EXERCISE DETAILS » Your copy should begin with the line containing "The next mutations", end with the line containing "L104N with target", match the listing below exactly, and contain no pictures.

PROVIDED RECORDS »
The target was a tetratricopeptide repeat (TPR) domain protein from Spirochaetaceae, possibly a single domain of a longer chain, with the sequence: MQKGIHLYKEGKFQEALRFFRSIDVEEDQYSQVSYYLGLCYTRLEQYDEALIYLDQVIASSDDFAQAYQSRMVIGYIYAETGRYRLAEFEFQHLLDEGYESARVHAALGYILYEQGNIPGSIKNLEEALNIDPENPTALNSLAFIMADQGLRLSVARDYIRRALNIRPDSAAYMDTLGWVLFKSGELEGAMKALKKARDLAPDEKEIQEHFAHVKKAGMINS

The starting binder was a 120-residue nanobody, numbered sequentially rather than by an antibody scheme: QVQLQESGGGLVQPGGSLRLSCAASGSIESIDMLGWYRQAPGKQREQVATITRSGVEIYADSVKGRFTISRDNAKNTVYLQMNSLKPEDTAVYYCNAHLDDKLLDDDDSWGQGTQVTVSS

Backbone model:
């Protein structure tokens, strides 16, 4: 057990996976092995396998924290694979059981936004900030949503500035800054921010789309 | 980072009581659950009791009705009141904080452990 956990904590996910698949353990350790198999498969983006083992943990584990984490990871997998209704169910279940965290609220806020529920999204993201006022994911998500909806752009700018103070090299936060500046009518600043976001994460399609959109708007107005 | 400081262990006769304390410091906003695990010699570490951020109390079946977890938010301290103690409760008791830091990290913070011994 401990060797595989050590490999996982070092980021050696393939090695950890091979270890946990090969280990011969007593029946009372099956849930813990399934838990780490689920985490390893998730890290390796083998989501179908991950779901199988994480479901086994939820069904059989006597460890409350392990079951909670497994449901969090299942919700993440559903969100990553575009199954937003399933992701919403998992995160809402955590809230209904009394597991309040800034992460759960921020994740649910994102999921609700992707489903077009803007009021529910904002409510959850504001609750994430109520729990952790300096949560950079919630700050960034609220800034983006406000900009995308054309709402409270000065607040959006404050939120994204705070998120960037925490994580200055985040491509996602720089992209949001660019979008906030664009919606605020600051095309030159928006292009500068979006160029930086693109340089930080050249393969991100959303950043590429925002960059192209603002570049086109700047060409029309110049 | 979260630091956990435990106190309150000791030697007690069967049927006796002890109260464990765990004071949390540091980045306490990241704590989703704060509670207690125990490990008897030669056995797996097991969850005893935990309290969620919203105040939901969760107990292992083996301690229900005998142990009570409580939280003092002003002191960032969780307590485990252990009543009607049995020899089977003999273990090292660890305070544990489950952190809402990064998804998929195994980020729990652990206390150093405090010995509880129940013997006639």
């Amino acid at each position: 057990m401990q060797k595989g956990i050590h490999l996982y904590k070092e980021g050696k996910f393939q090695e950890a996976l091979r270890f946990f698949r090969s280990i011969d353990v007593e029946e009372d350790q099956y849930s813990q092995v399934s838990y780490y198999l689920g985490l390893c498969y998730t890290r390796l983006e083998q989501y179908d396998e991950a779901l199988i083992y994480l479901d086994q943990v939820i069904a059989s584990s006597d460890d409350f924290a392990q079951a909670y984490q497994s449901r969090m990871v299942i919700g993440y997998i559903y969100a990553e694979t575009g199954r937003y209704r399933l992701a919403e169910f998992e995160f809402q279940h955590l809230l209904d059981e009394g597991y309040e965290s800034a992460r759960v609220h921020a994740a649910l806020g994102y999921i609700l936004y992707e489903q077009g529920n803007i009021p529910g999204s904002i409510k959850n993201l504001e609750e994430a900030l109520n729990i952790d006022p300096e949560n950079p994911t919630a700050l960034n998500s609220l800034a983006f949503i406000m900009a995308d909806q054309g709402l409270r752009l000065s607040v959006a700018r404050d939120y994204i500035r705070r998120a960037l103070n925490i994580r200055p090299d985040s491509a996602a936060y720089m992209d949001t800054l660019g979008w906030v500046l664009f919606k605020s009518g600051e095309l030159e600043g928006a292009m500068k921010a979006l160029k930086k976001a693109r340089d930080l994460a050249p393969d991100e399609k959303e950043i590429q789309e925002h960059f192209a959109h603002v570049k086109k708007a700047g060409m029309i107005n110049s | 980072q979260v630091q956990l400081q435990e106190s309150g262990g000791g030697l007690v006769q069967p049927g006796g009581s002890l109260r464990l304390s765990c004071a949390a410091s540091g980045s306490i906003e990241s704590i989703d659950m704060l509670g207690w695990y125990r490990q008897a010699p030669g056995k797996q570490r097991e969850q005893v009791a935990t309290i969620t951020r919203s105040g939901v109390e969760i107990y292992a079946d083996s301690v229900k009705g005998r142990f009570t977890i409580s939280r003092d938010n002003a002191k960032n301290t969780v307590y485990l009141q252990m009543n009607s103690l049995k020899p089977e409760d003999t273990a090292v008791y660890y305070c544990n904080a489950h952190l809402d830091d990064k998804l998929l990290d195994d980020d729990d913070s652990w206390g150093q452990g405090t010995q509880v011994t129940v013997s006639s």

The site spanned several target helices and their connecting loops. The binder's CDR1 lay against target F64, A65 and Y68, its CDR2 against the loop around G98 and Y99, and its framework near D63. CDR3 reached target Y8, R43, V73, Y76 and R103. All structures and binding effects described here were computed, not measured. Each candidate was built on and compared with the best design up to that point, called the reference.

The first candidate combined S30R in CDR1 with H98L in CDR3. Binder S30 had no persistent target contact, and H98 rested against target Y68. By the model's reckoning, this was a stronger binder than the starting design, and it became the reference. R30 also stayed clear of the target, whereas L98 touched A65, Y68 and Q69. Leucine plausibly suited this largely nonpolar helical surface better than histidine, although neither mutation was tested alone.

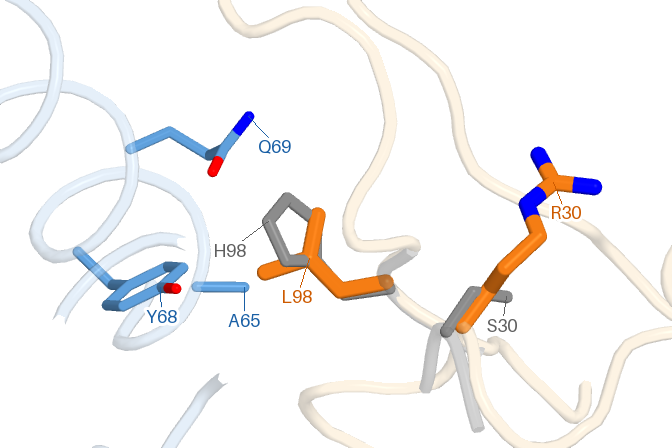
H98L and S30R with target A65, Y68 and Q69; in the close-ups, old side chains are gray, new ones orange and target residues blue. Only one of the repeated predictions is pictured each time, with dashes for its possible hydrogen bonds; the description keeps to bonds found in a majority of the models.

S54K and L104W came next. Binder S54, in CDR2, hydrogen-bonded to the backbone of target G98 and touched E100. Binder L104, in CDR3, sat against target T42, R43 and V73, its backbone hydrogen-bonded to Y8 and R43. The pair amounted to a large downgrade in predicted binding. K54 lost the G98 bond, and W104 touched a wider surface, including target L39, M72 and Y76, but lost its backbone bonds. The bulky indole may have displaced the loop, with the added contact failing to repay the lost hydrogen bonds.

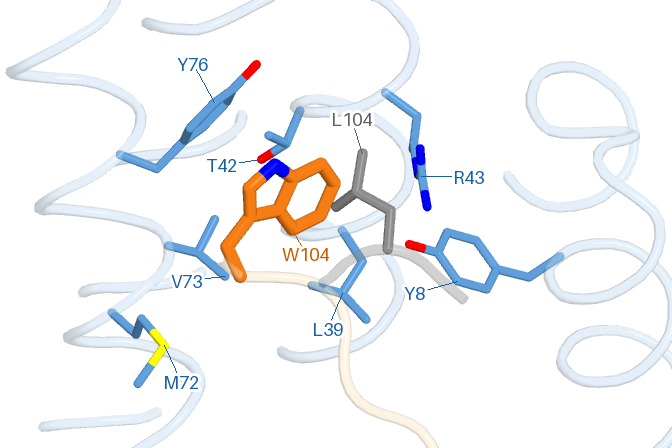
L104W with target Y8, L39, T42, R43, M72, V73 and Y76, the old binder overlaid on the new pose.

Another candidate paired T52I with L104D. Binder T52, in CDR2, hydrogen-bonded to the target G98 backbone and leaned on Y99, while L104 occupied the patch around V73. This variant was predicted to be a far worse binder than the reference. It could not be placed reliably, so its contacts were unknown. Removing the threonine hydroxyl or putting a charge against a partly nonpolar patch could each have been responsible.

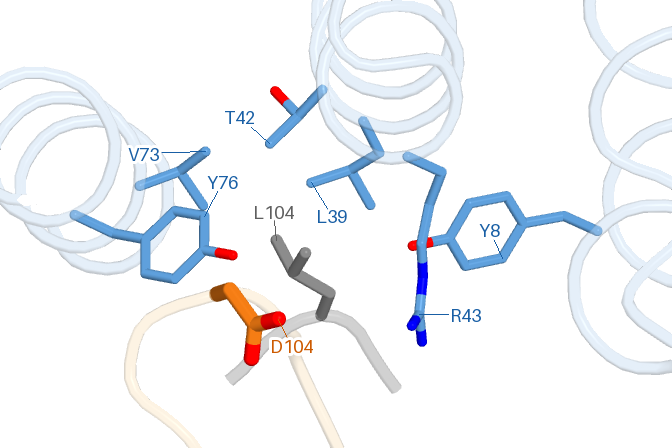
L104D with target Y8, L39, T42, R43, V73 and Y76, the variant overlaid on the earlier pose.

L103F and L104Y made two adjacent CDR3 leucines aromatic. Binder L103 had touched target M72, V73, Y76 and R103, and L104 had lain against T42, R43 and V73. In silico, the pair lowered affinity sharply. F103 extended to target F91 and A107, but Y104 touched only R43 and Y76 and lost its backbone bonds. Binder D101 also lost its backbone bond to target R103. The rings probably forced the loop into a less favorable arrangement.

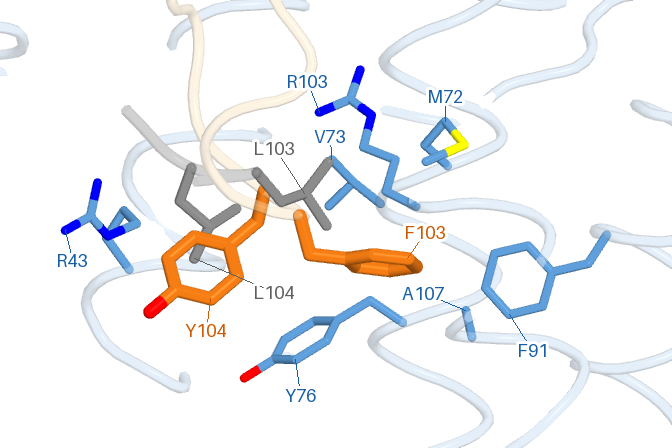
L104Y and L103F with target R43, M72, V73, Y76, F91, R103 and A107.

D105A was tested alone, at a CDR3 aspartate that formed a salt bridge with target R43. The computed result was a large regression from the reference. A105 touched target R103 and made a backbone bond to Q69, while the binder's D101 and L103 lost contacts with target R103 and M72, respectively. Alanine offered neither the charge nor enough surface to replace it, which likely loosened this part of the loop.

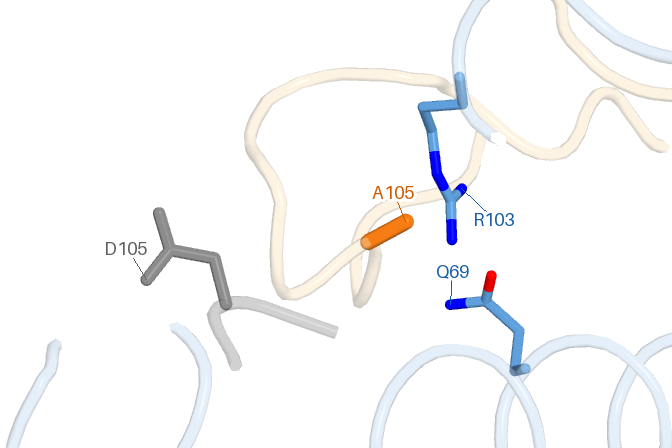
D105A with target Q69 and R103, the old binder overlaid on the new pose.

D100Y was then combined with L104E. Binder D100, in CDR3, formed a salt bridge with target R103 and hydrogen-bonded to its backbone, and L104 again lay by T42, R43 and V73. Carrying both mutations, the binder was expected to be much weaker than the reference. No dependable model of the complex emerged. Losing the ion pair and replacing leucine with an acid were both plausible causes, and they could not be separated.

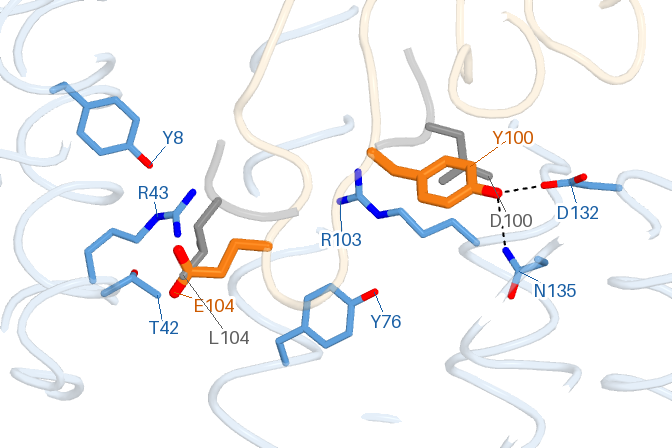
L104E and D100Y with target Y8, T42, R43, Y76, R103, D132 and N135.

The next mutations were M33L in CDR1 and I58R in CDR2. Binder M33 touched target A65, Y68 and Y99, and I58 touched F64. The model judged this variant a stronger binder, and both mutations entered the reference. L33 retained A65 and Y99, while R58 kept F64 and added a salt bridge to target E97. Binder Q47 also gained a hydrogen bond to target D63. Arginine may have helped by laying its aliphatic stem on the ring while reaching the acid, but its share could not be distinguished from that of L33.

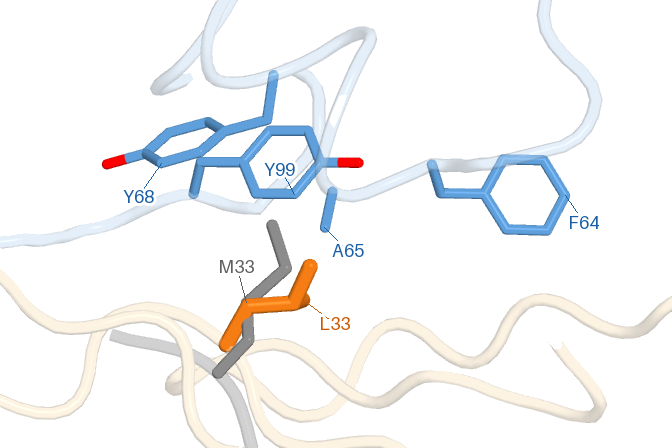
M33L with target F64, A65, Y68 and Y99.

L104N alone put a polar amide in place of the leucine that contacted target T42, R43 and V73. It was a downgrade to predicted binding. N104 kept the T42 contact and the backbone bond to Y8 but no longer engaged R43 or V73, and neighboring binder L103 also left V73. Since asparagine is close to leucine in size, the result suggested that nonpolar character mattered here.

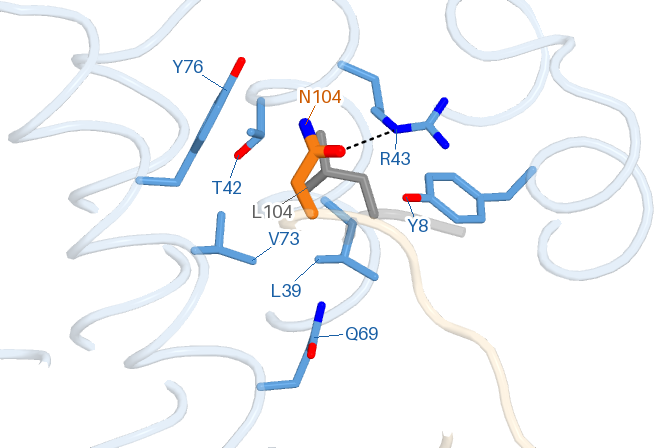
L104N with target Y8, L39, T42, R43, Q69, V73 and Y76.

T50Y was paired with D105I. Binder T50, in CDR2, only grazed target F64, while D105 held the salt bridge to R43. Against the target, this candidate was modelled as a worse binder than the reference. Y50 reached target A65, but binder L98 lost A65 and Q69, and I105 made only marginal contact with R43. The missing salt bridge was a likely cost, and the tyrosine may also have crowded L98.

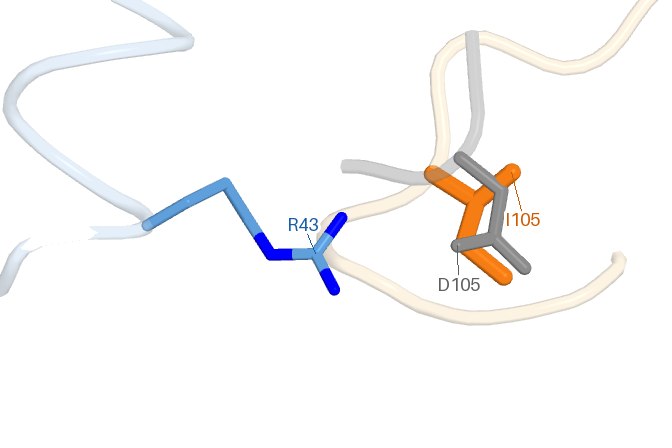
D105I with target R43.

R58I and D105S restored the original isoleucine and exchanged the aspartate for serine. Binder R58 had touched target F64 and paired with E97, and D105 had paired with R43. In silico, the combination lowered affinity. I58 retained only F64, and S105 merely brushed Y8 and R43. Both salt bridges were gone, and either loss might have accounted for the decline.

WRITTEN ANSWER »
The next mutations were M33L in CDR1 and I58R in CDR2. Binder M33 touched target A65, Y68 and Y99, and I58 touched F64. The model judged this variant a stronger binder, and both mutations entered the reference. L33 retained A65 and Y99, while R58 kept F64 and added a salt bridge to target E97. Binder Q47 also gained a hydrogen bond to target D63. Arginine may have helped by laying its aliphatic stem on the ring while reaching the acid, but its share could not be distinguished from that of L33.

M33L with target F64, A65, Y68 and Y99.

L104N alone put a polar amide in place of the leucine that contacted target T42, R43 and V73. It was a downgrade to predicted binding. N104 kept the T42 contact and the backbone bond to Y8 but no longer engaged R43 or V73, and neighboring binder L103 also left V73. Since asparagine is close to leucine in size, the result suggested that nonpolar character mattered here.

L104N with target Y8, L39, T42, R43, Q69, V73 and Y76.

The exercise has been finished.